3. After a period of time with no improvements, it will restart. The "global" restart timeout applies when the current run (from warmup period to timeout) has produced the best schedule found so far. The "local" restart timeout applies when the best schedule from warmup to timeout is still not as good as one found in a previous warmup/optimization cycle.

The "pin" parameter determines how likely it is that an existing placement will be retained for a course vs. randomizing that course's placement. A high pin percentage means it is likely that the course will be pinned in place and not allowed to move.

The pin is randomized each time a schedule is generated, with "pin" being the mean and "pindev" as its standard deviation. The default parameters of 95 and 5, respectively, mean that on each run a new pin (usually near 95) will be chosen. Say this value is 93. Each time the system goes to place a course, it will roll the dice and choose to retain the old placement if possible (if the value rolled is less than 93) or it will discard the old placement and randomly choose a valid slot otherwise.

Generally high pin values allow it to "tweak" a schedule layout, while low pin values will tend to shuffle it more dramatically.

The same process applies for the "opt" subcommand, except that it always starts with the current schedule.json (no warmup period) and never performs a restart.

To present the results on a web page, you must compile the code to web assembly using the experimental support in Go 1.11.

Compile using:

GOOS=js GOARCH=wasm go build -o schedule.wasm

Copy the following to a web server:

• index.html
• schedule.json
• schedule.txt
• schedule.wasm
• wasm_exec.js (get this from $(go env GOROOT)/misc/wasm/wasm_exec.js)

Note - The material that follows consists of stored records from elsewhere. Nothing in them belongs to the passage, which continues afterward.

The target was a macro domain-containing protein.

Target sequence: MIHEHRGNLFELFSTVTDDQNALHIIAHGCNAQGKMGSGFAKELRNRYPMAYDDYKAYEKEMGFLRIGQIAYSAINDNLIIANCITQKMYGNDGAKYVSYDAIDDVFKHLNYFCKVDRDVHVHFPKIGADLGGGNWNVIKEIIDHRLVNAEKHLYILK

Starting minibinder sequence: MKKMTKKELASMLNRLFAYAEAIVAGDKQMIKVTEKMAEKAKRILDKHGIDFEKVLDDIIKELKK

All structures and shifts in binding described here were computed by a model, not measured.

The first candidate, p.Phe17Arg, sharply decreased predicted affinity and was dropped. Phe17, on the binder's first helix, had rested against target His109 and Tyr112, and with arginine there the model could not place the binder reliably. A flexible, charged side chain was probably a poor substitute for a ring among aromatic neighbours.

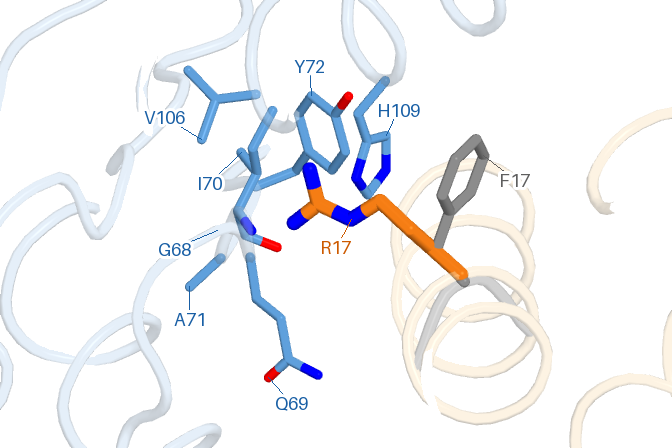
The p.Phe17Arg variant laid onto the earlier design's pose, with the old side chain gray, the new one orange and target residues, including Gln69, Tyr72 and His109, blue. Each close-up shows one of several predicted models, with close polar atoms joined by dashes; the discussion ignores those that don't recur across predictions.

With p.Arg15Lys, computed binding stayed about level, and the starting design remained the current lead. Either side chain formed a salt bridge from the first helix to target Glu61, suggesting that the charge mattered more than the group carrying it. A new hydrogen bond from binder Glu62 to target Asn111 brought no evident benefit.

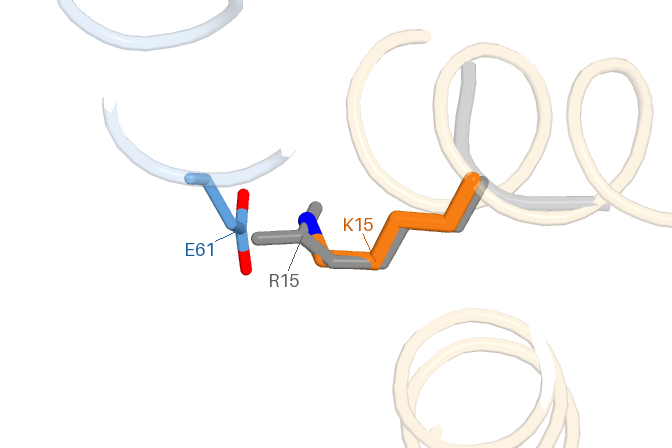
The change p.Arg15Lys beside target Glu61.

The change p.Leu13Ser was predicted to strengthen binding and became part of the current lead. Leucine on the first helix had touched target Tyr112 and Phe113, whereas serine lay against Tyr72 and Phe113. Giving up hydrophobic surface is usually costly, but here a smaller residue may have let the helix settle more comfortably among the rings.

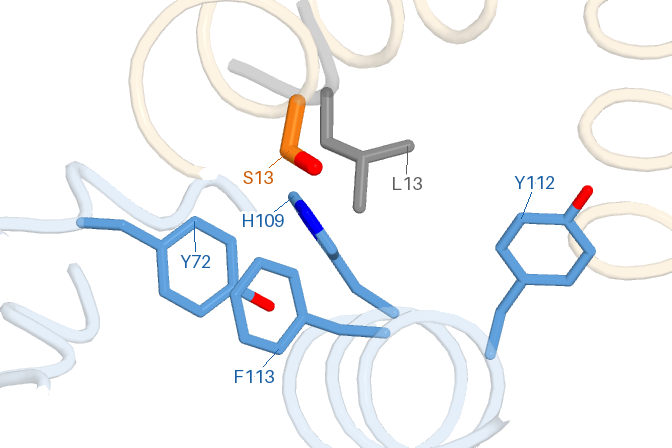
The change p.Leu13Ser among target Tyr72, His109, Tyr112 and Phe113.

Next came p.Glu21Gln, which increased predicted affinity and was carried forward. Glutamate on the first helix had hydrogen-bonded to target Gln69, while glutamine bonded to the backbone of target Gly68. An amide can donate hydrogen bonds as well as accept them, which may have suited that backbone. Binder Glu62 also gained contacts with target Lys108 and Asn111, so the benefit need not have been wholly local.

Note that your web server must server schedule.wasm with MIME type application/wasm. For apache, you may need to create a .htaccess file in the directory with this line:

AddType application/wasm .wasm

Point your browser at this (tested in Chrome) and it will render the schedule, its score, and the list of known problems. It will also allow you to drag and drop classes around, instantly recalculating the score and known problems each time. When you do this, a link will appear at the bottom to let you download the revised schedule as a .json file (to replace the schedule.json file).